A big thank you to farmers who planted cover crops after this challenging year. Cover crops will hold soil and nutrients in place through the winter and early spring. That could be especially important this year.
After a drought, nitrogen that might normally have been taken up by a high-yielding crop or flushed away by rainfall remains in the soil. That leftover nitrogen could be available for next year’s crop, but only if:
A) we have a dry spring, or
B) farmers have made use of practices like cover crops or nitrification inhibitors that prevent nitrogen losses during the fallow season.
A drought in 2012 following by a wet spring in 2013 led to nitrate concentrations in excess of 20 mg/L in many rivers in Central Iowa. If we have a wet spring in 2021, we could see this happen again. As one scientific paper put it, “weather whiplash drives deterioration of water quality.”
“Weather whiplash” can also help explain the long-term trends I’ve been seeing in the South Skunk River and its tributaries: a decline in nitrate concentrations from 2005-2012, a big jump in 2013, and another decline over the past 7 years. I’ll walk you through my analysis.
Explaining nitrate concentrations in the South Skunk River
Technical details, feel free to skip: This data was collected by the City of Ames just upstream of wastewater treatment plant. The City has monitored the South Skunk River above and below its wastewater treatment plant almost every week since 2003! Flow is measured continuously at a few miles upstream USGS gage near S. 16th St. I’ve summarized nitrate concentrations and streamflow by season (Jan-Mar, Apr-Jun, Jul-Sep, Oct-Dec). At each step of the way, I apply a linear regression equation and graph the model residuals. Taken together, these three factors explain 59% of the variation. The effects of “weather whiplash” may extend beyond one year, since nitrate from some parts of the field may travel more slowly to streams via groundwater.
In a given quarter, nitrate concentrations in the South Skunk can be up to 10 mg/L higher than the long-term average, or as much as 10 mg/L lower. The following graphs show how much variation is left to explain after correcting for current weather, last year’s weather, and season.
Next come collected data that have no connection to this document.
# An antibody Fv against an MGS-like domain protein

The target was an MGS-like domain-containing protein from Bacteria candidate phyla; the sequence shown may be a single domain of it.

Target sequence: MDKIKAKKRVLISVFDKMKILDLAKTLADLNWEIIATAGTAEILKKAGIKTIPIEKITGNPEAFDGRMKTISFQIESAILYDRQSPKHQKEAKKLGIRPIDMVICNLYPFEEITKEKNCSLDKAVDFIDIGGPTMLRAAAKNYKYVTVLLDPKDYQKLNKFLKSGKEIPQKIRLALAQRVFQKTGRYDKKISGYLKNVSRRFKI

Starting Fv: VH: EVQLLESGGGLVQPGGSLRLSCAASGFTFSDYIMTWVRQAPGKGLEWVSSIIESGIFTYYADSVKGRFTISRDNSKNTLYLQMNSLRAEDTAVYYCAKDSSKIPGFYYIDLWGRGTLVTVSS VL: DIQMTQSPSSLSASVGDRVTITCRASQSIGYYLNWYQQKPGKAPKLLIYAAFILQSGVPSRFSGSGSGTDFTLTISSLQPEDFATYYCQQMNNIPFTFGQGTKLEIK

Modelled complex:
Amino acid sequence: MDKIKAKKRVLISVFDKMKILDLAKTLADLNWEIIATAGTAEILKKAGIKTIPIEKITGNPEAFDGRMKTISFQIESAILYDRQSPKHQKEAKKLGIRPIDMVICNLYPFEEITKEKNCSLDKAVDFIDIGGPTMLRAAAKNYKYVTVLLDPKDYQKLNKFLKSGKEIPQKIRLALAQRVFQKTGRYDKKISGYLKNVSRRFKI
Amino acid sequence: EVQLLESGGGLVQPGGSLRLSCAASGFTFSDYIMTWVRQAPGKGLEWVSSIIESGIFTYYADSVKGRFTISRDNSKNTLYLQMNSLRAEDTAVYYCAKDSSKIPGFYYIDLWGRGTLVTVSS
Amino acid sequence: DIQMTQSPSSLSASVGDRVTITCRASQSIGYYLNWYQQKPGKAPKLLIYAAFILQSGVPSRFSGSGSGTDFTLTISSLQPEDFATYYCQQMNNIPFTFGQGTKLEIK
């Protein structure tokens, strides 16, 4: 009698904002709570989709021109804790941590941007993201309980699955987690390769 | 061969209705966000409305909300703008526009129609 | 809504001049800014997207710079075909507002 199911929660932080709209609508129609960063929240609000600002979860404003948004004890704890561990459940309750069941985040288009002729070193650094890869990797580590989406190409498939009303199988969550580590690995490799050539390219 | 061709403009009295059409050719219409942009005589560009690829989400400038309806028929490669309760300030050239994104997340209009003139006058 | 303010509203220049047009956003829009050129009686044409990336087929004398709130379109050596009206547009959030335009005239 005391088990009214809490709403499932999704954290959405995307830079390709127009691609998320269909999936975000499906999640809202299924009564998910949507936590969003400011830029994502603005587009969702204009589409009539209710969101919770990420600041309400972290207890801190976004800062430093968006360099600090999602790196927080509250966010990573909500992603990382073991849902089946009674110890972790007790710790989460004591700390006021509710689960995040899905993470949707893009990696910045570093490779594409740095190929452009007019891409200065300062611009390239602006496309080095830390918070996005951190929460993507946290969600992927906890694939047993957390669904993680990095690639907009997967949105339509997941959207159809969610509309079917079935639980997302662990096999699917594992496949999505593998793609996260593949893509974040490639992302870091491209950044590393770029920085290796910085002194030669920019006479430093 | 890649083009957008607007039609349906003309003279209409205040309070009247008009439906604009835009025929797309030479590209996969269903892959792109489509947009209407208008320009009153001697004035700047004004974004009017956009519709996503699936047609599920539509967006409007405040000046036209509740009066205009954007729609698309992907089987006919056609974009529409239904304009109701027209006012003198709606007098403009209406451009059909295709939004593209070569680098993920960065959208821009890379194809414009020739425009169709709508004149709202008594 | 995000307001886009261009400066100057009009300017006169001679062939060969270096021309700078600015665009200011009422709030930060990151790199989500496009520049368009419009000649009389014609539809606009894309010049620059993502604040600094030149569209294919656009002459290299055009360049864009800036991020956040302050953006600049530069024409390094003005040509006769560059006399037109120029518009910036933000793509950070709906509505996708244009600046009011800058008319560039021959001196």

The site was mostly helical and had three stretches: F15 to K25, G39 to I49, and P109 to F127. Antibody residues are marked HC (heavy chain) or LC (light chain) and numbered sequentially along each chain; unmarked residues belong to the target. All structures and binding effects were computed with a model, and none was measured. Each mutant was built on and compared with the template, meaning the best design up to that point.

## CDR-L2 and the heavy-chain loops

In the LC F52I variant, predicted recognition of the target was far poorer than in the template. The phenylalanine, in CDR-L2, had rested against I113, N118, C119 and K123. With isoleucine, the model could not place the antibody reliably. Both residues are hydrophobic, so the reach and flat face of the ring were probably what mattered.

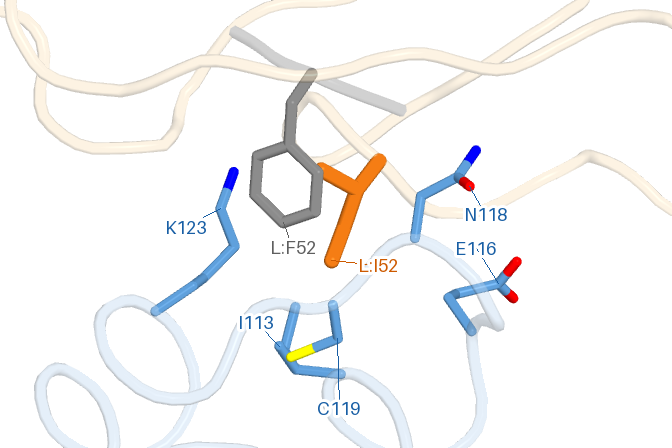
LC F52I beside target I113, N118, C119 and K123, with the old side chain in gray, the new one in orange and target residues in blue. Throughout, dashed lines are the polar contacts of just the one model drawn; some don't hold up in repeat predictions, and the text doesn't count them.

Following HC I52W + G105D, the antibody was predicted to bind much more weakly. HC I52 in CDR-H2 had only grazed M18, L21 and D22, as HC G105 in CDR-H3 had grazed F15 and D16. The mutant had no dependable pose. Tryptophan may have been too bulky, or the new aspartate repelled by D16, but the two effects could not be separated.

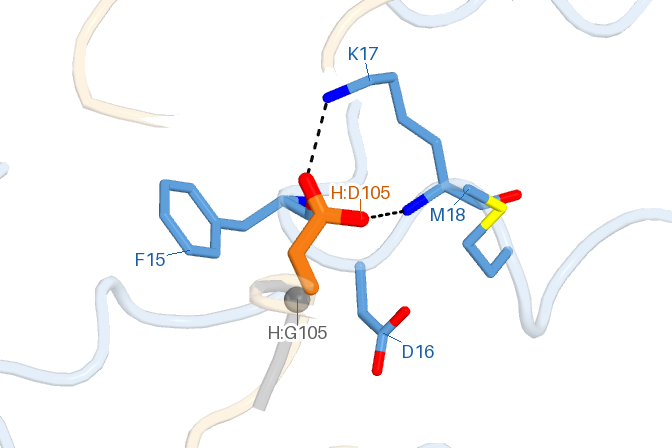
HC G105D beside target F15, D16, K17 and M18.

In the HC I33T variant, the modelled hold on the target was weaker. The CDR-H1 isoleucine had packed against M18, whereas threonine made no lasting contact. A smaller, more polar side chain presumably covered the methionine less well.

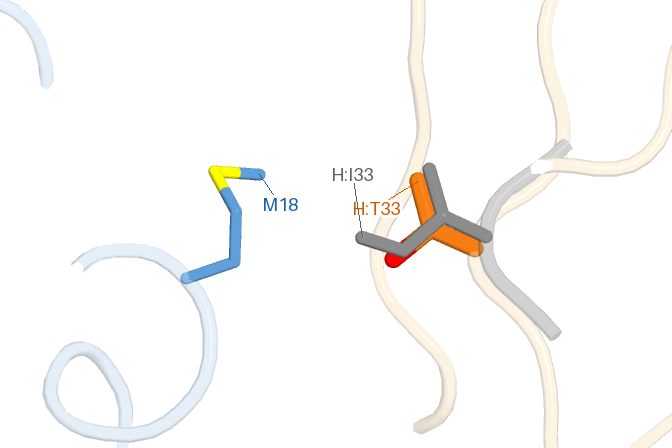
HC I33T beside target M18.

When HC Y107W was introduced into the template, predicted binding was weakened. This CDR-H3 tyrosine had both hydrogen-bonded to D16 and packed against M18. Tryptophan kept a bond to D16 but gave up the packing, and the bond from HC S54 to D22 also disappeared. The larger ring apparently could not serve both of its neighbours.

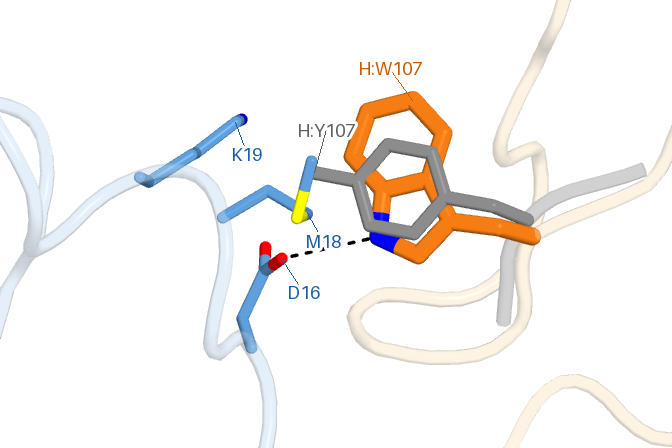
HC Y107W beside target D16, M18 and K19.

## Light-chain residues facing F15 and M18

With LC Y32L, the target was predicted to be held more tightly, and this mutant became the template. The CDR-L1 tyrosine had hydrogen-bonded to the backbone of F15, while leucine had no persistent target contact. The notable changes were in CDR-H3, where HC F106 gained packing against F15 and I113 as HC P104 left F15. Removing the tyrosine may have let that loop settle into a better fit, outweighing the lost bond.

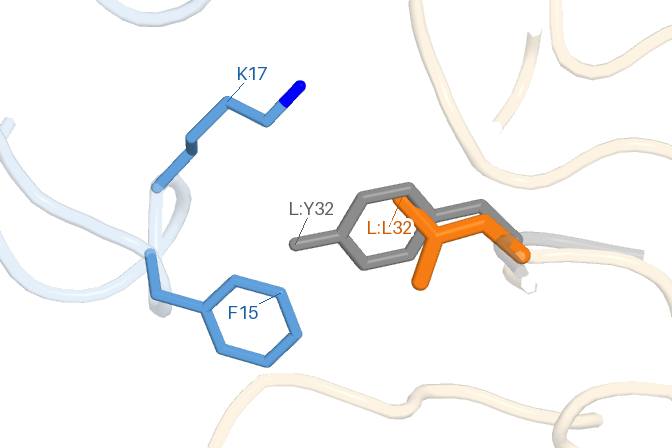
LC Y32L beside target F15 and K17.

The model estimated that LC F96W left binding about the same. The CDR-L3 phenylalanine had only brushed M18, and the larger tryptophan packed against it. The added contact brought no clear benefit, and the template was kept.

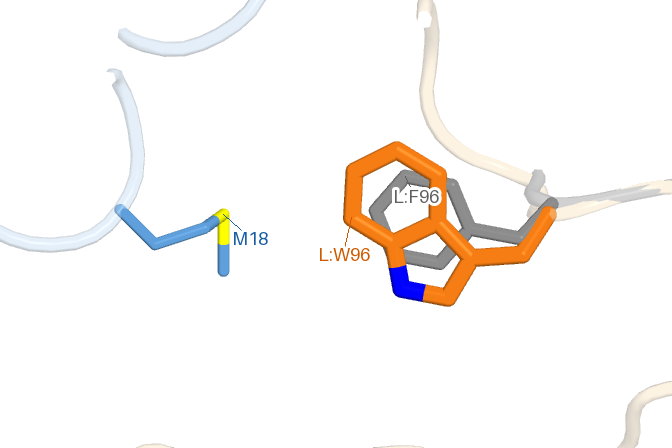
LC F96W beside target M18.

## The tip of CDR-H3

The lowest nitrate concentrations can be explained by streamflow: when the weather is dry and tiles aren’t flowing, nitrate levels in rivers taper off to the background levels seen in groundwater.
The highest nitrate concentrations can be explained by weather over the previous 12 months: a wet period following a dry period will flush out nitrate that’s accumulated in the soil.
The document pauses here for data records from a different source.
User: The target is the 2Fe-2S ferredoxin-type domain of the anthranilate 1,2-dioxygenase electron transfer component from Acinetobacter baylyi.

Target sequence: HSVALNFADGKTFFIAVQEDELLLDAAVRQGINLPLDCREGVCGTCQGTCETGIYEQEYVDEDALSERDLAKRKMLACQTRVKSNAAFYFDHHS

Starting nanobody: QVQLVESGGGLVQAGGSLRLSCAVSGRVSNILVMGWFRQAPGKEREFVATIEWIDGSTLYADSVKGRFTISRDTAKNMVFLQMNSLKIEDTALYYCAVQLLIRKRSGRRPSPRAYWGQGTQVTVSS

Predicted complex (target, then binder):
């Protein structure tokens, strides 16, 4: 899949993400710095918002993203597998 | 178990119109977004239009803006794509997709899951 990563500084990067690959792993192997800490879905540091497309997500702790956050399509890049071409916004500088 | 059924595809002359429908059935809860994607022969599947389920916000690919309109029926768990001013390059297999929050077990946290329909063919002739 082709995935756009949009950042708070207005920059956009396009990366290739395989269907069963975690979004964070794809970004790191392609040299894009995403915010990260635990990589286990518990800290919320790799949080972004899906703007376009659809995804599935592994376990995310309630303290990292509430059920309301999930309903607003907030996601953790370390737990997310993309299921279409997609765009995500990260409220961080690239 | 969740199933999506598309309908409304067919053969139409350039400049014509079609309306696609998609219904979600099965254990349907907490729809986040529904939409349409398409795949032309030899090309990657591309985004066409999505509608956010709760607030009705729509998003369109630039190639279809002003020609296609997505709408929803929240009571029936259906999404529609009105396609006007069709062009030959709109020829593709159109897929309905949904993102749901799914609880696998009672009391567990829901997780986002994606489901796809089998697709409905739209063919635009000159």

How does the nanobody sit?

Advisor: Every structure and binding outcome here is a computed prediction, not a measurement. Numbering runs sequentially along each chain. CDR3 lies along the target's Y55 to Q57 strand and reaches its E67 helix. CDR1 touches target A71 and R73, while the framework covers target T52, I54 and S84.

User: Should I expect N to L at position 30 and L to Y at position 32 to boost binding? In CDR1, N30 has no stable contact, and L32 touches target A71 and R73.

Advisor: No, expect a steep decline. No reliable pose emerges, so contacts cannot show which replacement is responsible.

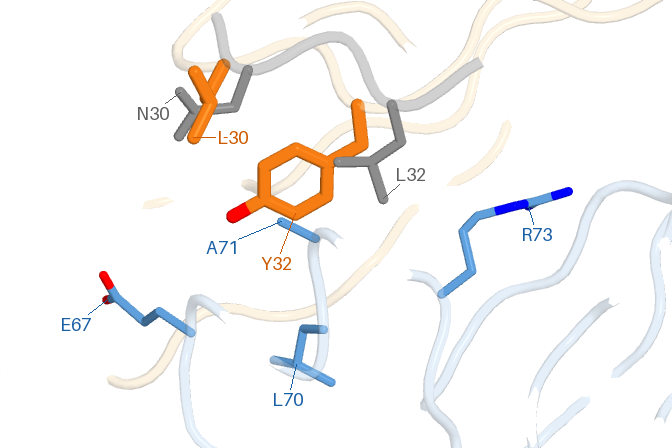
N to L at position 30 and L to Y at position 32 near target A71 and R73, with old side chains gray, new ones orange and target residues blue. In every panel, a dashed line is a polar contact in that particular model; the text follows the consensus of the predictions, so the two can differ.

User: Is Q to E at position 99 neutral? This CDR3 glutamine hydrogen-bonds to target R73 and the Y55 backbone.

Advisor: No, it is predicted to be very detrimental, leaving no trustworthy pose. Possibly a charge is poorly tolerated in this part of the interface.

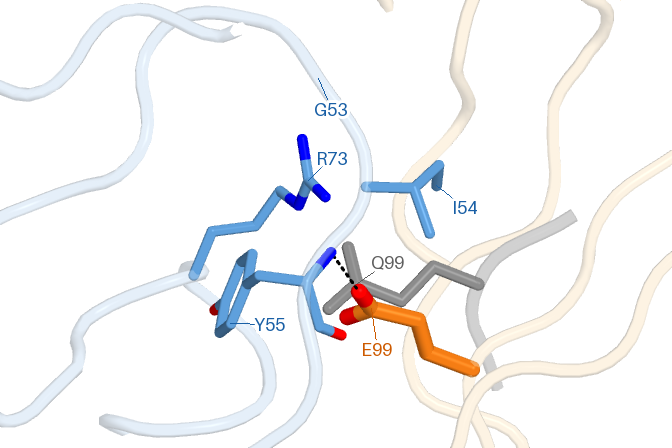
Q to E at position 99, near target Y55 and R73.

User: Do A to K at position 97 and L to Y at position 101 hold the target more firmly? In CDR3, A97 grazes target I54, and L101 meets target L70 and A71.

After that, there’s still a seasonal pattern independent of rainfall: nitrogen is most susceptible to loss in spring when soils are bare and microbial activity picks up (April-June) and least susceptible when the maturing crop is using up the available nitrogen (July-Sept).
Can some of the remaining pattern be explained by greater adoption of conservation practices in the watershed in the past 5 years? We hope so, but let’s see what happens next spring!